I went car shopping on my own one day. Well, me and Kal. It was hard to car shop with a toddler. It was just a hard day for some reason. I walked into yet another used car place and told the guy what I was looking for... and then burst into tears.

HOW EMBARRASSING.

I told him I didn't want to be lied to anymore. I told him I was nervous about an upcoming adoption. I told him "I'm sorry" about a million times and he got me a bottle of water and was all concerned about me. I was way too embarrassed for breaking down in public like that, so I told him Thanks and left.

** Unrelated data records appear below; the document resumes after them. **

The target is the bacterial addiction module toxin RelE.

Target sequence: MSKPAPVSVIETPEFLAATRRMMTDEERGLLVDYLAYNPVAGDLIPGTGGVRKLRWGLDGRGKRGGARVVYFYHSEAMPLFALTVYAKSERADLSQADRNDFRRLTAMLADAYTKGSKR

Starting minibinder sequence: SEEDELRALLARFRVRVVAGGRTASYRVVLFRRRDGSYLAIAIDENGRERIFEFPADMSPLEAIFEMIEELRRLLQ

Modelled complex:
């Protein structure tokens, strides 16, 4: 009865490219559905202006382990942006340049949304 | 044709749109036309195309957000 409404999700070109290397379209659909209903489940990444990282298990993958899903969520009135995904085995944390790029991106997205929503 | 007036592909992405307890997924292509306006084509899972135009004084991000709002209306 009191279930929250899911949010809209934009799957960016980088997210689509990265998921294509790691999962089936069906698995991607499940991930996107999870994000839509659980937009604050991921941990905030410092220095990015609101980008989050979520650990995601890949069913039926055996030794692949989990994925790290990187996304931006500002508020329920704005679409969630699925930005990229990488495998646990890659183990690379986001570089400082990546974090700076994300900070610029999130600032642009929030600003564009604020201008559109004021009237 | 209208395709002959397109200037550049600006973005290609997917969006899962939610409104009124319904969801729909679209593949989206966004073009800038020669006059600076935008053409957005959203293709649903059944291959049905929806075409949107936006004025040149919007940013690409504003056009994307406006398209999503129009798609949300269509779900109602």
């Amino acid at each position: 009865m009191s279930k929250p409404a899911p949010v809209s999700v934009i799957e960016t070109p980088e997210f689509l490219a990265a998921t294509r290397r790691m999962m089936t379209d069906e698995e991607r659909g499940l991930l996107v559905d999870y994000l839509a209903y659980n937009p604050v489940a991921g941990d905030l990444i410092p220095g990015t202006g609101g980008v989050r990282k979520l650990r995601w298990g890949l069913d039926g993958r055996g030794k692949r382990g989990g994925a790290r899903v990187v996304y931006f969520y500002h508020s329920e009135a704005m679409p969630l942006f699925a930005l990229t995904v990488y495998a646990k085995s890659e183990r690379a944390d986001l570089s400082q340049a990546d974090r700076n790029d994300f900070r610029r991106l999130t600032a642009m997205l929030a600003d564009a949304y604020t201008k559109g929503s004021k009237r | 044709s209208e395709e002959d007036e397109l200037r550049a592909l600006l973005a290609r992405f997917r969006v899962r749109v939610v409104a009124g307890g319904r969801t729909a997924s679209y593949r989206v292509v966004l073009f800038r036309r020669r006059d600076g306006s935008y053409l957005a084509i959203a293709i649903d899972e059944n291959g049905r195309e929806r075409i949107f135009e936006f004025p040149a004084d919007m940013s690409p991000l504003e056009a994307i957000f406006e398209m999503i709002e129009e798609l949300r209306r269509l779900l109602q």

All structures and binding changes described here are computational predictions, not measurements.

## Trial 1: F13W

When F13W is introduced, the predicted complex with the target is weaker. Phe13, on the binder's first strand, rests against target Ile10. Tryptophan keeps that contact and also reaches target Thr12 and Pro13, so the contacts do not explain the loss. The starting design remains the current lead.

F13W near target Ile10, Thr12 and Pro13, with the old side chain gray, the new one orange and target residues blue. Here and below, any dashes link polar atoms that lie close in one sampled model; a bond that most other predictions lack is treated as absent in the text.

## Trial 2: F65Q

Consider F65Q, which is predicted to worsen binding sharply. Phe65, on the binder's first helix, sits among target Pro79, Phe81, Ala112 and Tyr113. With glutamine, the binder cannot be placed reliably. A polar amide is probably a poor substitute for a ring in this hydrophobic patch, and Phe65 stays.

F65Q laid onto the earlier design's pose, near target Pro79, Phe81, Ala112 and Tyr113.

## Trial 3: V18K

That same day I went to go test drive a minivan at another place. I had no expectation. I was just trying one more thing. I didn't really want a minivan. Zay definitely didn't think it would suit us. But I left Kal with Zay and went and test drove it... and I loved it. I sat in it and I felt so comfortable. I thought, "This is totally me. I'm a soccer mom." Lol. I was just going to drive around the block a couple times, but I ended up driving all around town. I didn't want to return it, because it was out of our price range and we'd have to finance part of it. But I loved it. I wanted it. I've never owned my own car and I'm 27 years old, dangit. I texted Zay and told him I was getting it and to please, please, please be okay with it. He was. But he said, "Really? A minivan??"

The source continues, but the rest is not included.